Recorded information section start

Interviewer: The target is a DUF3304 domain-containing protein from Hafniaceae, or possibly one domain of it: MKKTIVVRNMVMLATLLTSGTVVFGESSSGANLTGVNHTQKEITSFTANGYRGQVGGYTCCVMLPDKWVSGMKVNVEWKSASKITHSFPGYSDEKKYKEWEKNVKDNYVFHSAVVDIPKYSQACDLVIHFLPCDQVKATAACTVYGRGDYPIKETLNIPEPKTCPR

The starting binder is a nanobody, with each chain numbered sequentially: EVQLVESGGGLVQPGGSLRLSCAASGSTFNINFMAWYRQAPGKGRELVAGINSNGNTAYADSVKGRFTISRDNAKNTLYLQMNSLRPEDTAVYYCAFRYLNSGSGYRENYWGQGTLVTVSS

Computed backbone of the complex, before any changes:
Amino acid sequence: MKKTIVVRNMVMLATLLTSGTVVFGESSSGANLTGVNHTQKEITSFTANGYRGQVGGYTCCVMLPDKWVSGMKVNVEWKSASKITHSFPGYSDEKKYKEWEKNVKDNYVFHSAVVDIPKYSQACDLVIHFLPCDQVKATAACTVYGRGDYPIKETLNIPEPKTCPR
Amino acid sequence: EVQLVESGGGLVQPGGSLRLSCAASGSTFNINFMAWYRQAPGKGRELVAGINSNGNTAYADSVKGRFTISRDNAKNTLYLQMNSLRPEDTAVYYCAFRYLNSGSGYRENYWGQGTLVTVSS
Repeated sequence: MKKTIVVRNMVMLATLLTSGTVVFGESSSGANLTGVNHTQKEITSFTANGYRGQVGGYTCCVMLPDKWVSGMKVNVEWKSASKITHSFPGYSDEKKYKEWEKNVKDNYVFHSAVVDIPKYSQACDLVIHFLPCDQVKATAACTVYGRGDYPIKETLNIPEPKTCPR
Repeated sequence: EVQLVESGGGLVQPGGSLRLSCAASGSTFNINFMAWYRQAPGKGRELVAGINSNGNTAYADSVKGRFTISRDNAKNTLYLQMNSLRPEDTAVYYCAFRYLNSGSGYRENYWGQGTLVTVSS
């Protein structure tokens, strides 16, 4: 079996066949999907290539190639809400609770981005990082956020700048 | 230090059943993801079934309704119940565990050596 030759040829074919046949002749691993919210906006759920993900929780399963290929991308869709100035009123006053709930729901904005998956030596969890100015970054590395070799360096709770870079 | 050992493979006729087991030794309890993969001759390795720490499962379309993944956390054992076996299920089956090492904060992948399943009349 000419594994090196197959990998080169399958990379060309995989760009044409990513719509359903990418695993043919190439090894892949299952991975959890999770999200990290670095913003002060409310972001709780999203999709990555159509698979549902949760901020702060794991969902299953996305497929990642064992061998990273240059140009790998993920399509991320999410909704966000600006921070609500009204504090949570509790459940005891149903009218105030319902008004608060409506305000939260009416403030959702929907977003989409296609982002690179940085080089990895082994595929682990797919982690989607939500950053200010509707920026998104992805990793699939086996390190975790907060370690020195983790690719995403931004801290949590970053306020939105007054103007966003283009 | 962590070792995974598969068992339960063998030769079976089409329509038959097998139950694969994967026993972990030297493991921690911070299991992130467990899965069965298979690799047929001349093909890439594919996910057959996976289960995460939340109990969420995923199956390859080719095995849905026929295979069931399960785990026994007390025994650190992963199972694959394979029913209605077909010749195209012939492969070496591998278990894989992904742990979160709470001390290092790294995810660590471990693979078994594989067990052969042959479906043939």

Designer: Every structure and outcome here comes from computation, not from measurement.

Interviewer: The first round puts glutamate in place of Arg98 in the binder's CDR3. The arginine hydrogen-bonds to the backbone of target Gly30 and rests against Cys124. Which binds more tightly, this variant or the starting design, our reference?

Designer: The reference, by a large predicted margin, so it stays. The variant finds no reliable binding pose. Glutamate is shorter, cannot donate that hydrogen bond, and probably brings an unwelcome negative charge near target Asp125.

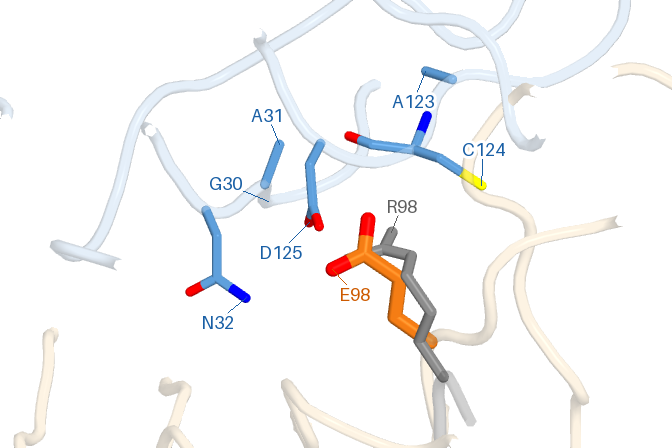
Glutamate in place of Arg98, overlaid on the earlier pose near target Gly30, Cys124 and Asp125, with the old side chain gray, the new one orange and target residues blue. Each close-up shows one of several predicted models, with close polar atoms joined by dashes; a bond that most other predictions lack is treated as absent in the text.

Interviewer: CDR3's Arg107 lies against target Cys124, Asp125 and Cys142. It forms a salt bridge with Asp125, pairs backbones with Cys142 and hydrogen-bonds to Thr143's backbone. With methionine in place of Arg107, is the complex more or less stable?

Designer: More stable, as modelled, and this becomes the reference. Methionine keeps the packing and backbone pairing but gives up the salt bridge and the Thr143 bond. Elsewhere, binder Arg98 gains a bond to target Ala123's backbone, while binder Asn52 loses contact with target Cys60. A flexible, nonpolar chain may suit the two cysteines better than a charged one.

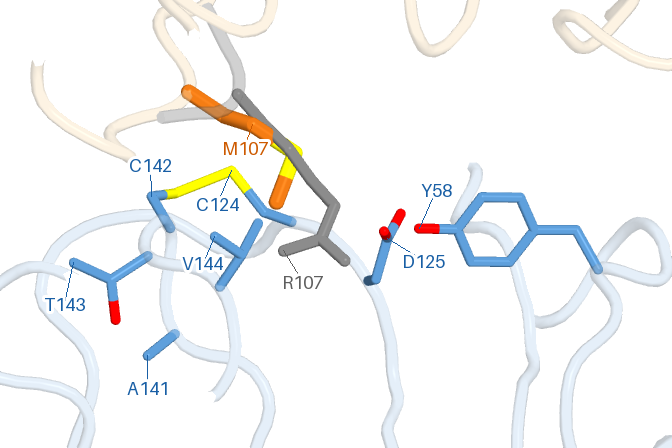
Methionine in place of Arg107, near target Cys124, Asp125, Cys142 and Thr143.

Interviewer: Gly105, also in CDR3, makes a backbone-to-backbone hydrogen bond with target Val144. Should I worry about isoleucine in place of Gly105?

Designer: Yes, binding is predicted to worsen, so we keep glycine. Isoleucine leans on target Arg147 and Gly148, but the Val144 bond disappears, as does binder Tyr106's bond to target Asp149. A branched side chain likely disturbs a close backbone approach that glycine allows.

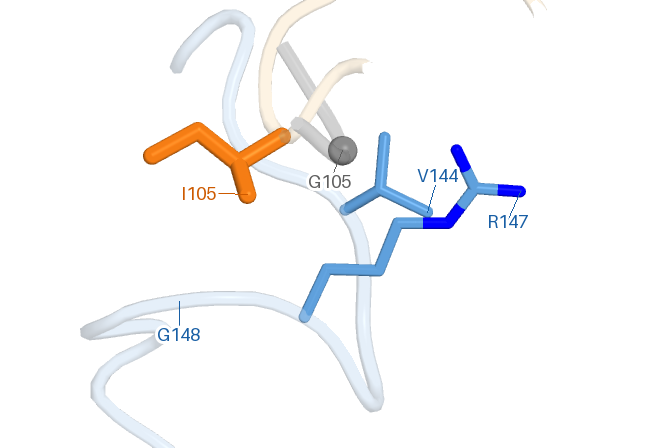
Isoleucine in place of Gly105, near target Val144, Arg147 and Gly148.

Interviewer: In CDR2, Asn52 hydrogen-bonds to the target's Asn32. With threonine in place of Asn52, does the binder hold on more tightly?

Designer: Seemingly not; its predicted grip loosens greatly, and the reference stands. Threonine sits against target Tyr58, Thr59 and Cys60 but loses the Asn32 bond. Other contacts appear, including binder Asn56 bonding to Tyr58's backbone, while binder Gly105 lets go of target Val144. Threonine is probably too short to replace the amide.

Recorded information section end

• [Assignment]: All lines above with "acid" in them should be returned.

• [Exercise answer]:
Amino acid sequence: MKKTIVVRNMVMLATLLTSGTVVFGESSSGANLTGVNHTQKEITSFTANGYRGQVGGYTCCVMLPDKWVSGMKVNVEWKSASKITHSFPGYSDEKKYKEWEKNVKDNYVFHSAVVDIPKYSQACDLVIHFLPCDQVKATAACTVYGRGDYPIKETLNIPEPKTCPR
Amino acid sequence: EVQLVESGGGLVQPGGSLRLSCAASGSTFNINFMAWYRQAPGKGRELVAGINSNGNTAYADSVKGRFTISRDNAKNTLYLQMNSLRPEDTAVYYCAFRYLNSGSGYRENYWGQGTLVTVSS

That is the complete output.